At each, volunteers lead inmates through Straight Ahead’s Living a Life of Promise curriculum, which incorporates the principles of a traditional 12-step program with teachings on Christian living.
“Augusta YDC has given us the opportunity to conduct Promise groups in three dorms. We need six to eight guys to make that happen,” Harris said. “I really pray, ‘God send me men.’ They need a man to give them some direction.”
The Augusta YDC’s acting director, Melvin Womble, did not return calls for comment about the ministry’s work there.
Snow, a former youth pastor, facilitates one group at the YDC on Tuesday nights. Eight to 10 youths come to each session. With more volunteers, they could expand.
“We want to duplicate our efforts,” Harris said. “The kids are better for it. If you leave kids, teenagers too idle, you’re going to reap the results of that and it’s going to be ugly. The responsibility is on the church community.”

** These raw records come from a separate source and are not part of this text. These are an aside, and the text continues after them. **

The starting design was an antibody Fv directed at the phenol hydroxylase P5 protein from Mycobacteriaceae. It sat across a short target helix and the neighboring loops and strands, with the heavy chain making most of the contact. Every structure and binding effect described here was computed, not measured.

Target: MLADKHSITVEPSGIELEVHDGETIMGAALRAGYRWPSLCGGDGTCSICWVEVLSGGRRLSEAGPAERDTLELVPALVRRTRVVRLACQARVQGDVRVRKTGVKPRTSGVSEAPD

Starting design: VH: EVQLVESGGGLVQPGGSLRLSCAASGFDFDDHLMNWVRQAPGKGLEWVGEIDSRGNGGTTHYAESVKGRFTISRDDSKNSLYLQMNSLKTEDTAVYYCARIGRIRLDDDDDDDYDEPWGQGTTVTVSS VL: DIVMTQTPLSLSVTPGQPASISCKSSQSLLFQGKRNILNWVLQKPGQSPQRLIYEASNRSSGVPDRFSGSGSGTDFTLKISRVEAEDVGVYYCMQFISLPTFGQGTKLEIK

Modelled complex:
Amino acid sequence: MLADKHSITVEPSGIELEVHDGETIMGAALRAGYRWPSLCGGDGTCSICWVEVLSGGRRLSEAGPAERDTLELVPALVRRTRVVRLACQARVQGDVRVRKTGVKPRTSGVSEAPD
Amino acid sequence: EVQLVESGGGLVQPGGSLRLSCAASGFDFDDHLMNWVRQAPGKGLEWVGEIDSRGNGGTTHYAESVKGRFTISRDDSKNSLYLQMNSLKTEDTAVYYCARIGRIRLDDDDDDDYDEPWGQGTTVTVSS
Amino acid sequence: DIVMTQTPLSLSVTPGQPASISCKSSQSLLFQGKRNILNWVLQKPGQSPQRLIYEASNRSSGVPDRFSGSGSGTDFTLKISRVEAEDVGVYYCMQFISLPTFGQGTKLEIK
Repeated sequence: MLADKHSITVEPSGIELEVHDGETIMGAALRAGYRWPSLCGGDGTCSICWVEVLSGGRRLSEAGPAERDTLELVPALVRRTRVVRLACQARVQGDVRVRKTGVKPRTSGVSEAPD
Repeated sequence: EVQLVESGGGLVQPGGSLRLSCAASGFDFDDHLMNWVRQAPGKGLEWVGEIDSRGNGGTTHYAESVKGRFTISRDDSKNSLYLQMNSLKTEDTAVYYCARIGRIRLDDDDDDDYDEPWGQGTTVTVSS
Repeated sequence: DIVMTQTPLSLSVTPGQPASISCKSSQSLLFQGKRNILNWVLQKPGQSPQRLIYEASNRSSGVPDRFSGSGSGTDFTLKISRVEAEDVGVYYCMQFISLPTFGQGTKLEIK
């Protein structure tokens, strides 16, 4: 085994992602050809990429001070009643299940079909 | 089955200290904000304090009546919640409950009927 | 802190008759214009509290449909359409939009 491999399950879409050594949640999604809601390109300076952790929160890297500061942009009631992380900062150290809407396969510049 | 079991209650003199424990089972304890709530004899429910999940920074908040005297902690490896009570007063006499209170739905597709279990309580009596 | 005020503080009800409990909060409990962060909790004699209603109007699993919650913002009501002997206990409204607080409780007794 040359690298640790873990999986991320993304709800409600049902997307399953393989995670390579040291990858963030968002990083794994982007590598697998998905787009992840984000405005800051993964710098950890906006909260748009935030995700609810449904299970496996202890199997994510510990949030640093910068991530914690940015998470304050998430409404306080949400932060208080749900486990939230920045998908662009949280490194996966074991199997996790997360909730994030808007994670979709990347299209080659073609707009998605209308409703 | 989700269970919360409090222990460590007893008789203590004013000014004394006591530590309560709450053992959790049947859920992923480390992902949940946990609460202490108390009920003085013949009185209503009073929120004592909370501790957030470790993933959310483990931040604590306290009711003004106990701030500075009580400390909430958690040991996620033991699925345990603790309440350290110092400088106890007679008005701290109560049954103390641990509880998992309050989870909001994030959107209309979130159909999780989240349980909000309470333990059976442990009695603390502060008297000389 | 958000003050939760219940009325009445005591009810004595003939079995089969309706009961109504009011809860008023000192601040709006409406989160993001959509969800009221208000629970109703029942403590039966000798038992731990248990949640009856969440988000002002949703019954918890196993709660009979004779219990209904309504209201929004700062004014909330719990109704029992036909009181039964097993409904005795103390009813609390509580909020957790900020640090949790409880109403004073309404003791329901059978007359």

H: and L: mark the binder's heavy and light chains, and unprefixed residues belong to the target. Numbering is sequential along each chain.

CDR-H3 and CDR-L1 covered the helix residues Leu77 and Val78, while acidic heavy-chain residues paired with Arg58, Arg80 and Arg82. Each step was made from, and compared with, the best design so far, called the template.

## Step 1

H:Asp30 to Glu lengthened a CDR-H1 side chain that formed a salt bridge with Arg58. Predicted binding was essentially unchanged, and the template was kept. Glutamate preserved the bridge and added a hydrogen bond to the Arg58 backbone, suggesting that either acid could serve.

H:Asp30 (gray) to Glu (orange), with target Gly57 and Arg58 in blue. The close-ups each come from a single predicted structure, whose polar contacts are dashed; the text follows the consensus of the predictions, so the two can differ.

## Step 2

Harris says he’s pleaded his case to area churches, but “they have this mindset they’re not allowed to go.”
Harris says it’s true that volunteers must go through a lot of paperwork and a background check before being allowed to serve on campus, but he says that shouldn’t stop someone from offering help where it’s desperately needed.

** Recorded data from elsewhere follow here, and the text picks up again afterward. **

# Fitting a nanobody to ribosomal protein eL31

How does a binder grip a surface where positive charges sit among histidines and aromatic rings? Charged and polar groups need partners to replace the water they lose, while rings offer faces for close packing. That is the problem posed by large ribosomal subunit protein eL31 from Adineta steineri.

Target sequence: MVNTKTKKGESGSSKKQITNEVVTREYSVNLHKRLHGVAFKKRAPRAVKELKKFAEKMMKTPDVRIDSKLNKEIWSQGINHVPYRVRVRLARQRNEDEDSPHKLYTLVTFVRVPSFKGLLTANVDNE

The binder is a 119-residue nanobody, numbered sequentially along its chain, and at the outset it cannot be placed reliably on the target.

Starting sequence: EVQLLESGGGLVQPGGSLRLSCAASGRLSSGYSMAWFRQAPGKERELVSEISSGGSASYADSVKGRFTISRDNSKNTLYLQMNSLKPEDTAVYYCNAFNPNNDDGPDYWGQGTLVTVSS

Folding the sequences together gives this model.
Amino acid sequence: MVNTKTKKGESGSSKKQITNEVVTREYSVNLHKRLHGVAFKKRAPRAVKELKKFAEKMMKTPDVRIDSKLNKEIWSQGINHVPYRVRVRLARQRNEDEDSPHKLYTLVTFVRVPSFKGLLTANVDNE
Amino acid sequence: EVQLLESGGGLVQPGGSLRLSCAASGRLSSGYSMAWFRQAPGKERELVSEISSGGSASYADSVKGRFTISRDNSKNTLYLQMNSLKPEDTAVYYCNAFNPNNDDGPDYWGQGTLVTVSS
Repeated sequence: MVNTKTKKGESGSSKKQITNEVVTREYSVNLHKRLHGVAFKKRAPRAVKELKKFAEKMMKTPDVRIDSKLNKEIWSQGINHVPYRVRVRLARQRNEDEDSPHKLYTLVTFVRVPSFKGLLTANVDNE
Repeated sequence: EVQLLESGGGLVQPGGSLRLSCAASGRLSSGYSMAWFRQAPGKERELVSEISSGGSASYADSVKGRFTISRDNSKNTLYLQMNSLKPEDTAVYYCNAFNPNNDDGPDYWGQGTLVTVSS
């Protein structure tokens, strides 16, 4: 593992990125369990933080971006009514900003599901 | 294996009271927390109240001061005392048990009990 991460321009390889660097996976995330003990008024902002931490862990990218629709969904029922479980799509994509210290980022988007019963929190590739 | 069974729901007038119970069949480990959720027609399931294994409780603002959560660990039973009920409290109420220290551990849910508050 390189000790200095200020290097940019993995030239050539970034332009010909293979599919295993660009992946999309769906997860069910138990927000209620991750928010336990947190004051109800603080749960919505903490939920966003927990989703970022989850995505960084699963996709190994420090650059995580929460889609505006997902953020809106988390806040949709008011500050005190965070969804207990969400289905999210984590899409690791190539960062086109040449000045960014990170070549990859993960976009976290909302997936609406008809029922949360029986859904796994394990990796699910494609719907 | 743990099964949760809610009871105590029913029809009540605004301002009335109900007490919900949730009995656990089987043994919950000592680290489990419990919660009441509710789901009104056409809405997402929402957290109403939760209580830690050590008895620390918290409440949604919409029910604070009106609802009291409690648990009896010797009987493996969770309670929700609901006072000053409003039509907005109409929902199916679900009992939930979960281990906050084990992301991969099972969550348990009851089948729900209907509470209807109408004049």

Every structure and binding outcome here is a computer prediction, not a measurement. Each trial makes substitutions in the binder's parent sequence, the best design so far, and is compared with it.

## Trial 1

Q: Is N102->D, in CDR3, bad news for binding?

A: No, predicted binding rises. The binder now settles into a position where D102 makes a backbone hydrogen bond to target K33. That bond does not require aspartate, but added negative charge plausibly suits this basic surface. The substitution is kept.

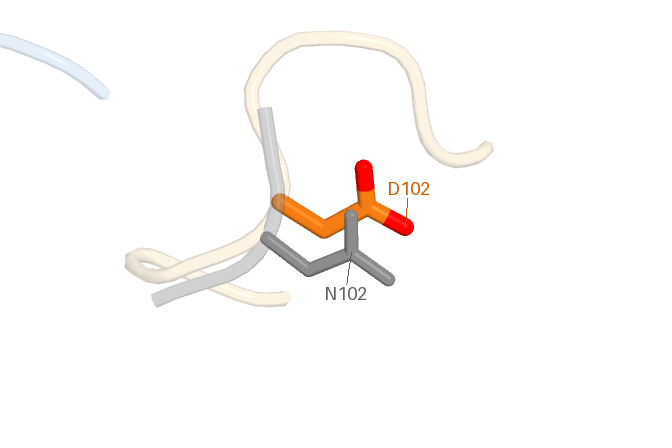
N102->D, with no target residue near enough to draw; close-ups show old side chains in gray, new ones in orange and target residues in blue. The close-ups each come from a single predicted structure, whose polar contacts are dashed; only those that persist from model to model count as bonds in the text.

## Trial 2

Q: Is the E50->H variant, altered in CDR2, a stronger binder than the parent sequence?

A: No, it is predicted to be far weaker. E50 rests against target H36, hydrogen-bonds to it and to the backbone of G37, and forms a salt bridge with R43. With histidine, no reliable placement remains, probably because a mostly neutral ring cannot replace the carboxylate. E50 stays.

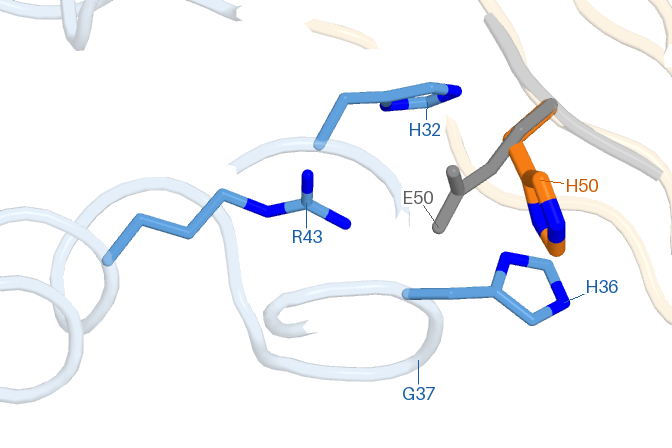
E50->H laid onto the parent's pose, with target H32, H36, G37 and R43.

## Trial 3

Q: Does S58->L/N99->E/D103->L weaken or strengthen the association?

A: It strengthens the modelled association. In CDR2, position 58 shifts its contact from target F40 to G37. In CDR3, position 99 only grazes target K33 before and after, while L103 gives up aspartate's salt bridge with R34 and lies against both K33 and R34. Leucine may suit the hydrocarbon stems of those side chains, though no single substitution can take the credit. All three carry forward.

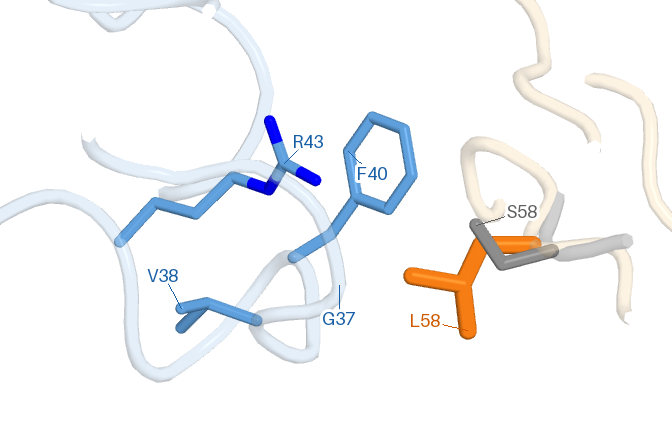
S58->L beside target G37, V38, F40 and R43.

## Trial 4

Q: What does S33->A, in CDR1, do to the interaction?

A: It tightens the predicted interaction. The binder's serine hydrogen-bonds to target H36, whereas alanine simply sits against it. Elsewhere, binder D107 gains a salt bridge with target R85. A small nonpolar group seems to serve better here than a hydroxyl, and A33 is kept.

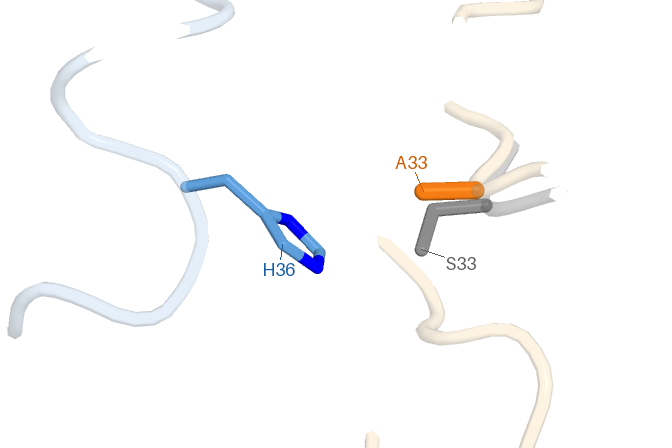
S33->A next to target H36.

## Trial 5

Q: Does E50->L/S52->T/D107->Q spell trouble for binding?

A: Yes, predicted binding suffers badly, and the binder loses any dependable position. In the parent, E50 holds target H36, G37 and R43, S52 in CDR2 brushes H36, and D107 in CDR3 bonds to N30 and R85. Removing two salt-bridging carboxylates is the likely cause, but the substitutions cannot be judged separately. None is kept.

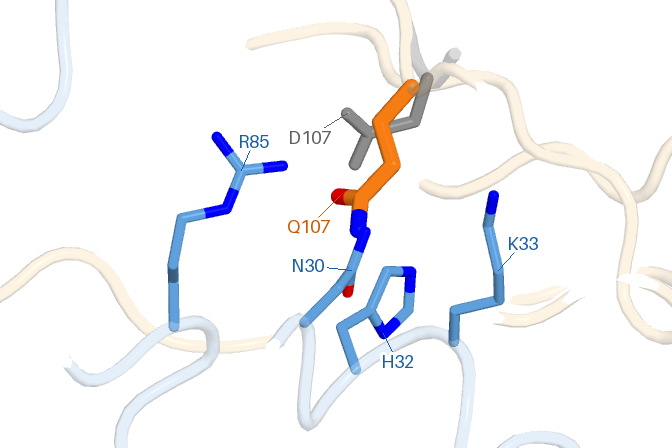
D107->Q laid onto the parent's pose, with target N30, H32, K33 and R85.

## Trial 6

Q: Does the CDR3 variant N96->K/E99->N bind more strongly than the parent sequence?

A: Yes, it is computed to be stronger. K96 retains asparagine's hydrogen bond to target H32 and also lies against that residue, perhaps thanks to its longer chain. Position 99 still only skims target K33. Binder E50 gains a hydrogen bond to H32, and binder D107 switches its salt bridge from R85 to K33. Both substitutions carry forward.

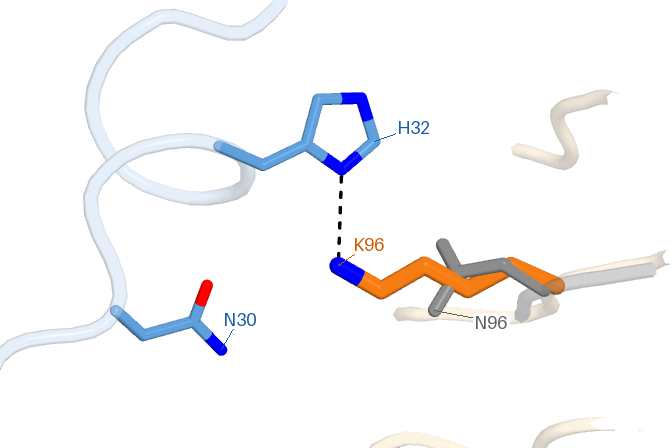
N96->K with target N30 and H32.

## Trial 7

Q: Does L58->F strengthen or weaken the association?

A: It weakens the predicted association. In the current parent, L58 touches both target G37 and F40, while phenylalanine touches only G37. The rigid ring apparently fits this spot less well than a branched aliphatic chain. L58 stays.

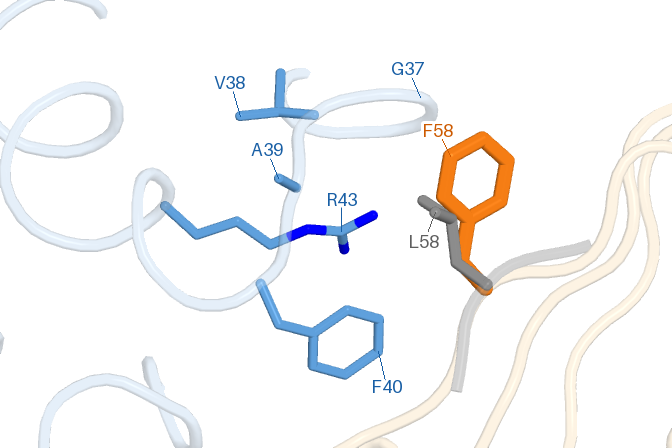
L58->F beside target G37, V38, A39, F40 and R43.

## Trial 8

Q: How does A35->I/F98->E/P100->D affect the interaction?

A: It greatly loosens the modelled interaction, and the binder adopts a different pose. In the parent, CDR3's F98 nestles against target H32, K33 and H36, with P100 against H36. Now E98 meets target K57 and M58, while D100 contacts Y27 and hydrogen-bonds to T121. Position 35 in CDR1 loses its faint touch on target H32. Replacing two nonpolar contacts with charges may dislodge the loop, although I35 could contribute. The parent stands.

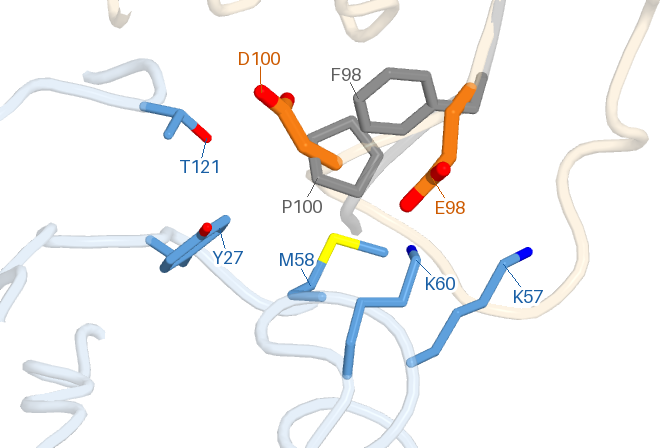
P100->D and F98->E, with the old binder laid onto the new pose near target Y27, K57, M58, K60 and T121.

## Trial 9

“I would tell anyone just to throw the stereotypes out the window,” Snow said. “They’re 12 to 21 years old. They’re all races. There are church kids in there. It’s everyone. If you can put it aside, you realize this is someone’s son, someone’s brother or cousin, and they need a man in their life. Once you see inside of the fence, there’s no going back. You see a person.”
Harris said he frequently walks out of YDCs encouraged.

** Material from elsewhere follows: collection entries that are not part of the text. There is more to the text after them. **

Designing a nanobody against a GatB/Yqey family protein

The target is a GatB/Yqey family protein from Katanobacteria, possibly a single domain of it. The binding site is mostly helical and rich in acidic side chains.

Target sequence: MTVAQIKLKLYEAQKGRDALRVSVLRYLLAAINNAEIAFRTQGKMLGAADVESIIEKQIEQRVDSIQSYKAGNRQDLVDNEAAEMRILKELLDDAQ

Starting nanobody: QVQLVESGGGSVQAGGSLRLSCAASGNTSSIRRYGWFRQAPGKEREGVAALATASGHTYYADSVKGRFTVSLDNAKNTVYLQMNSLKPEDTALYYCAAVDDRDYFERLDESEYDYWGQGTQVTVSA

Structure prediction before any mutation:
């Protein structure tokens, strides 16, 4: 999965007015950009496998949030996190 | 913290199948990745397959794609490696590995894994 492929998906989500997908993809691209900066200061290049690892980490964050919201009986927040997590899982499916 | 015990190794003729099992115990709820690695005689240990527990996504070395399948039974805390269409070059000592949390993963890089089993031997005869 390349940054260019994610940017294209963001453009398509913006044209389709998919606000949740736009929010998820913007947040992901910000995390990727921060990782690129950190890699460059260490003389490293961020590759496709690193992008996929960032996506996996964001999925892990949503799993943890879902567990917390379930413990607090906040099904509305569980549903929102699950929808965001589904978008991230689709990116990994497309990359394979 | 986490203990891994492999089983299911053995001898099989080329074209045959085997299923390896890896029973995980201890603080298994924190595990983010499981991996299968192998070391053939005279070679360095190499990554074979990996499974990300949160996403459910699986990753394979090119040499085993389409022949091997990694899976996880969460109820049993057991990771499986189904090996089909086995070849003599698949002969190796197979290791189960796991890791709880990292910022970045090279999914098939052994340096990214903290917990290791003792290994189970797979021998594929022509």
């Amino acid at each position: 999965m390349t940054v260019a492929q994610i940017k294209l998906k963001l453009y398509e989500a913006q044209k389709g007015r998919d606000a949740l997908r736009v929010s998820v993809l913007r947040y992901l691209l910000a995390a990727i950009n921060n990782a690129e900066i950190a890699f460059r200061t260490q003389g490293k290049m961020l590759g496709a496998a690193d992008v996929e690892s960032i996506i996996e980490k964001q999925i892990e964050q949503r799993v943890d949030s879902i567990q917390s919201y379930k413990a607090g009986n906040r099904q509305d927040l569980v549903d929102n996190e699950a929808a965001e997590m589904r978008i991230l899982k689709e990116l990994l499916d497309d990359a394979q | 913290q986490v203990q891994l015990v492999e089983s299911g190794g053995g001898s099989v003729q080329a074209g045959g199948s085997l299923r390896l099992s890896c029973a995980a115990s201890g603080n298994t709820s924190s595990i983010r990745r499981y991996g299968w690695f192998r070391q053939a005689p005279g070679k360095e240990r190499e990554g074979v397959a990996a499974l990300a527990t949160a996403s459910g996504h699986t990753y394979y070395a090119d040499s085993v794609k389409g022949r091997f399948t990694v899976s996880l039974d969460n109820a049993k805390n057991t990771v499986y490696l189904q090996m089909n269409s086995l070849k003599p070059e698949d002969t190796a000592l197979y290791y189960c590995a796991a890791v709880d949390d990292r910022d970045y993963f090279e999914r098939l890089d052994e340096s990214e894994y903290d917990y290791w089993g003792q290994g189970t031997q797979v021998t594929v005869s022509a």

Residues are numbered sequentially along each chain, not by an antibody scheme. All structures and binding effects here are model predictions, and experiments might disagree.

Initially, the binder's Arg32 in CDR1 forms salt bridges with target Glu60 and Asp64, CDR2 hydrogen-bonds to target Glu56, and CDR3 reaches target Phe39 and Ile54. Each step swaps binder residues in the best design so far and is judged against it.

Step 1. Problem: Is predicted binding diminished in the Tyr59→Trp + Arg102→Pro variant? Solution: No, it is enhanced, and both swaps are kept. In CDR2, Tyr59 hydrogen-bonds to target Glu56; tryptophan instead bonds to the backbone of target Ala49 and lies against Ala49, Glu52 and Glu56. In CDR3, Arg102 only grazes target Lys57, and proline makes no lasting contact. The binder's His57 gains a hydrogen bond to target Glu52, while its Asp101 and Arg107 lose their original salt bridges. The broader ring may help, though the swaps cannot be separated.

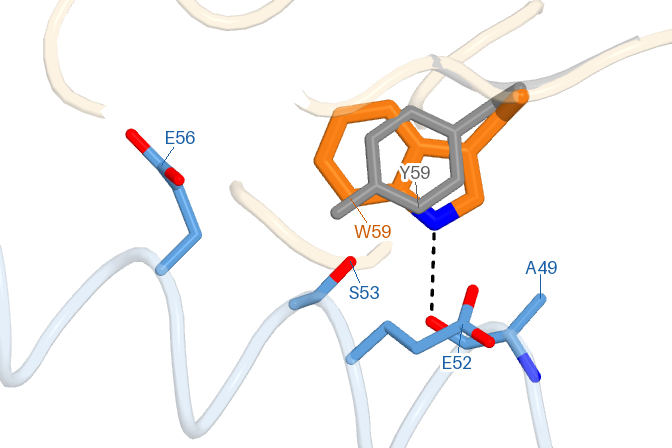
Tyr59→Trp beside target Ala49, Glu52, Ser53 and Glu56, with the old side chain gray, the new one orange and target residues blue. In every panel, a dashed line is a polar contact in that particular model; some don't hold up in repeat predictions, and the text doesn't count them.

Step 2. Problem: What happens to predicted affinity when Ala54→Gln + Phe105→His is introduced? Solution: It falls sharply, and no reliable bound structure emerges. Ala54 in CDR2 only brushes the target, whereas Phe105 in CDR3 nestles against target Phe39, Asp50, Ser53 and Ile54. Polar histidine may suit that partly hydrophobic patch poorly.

“We see things that surprise and encourage us from these so-called hardened criminals,” he said.
Joe Stevens spent three years at the Augusta YDC. The 22-year-old from Loganville, Ga., met Harris at a movie night put on by Full Circle Refuge during his second year.
Within a few months, Stevens became a Christian.
“The program he put me through, it taught me a lot. We talked about how to study the Bible, how to keep my self-esteem up, how to take more control of my life,” he said. “You learn to change your thoughts. You learn to set goals.”
Now that he’s out of the juvenile justice system, Stevens says he wants to go to school to study computers.
Pinter, too, has set goals now that he’s left YDC. Along with joining the staff of Full Circle Refuge, he plans to start on an associate’s degree in criminal justice in January.
“I’d really like to work with youth and give back to them,” he said. “There is such a great need out there. I want to reach out to people like Devon did to me.”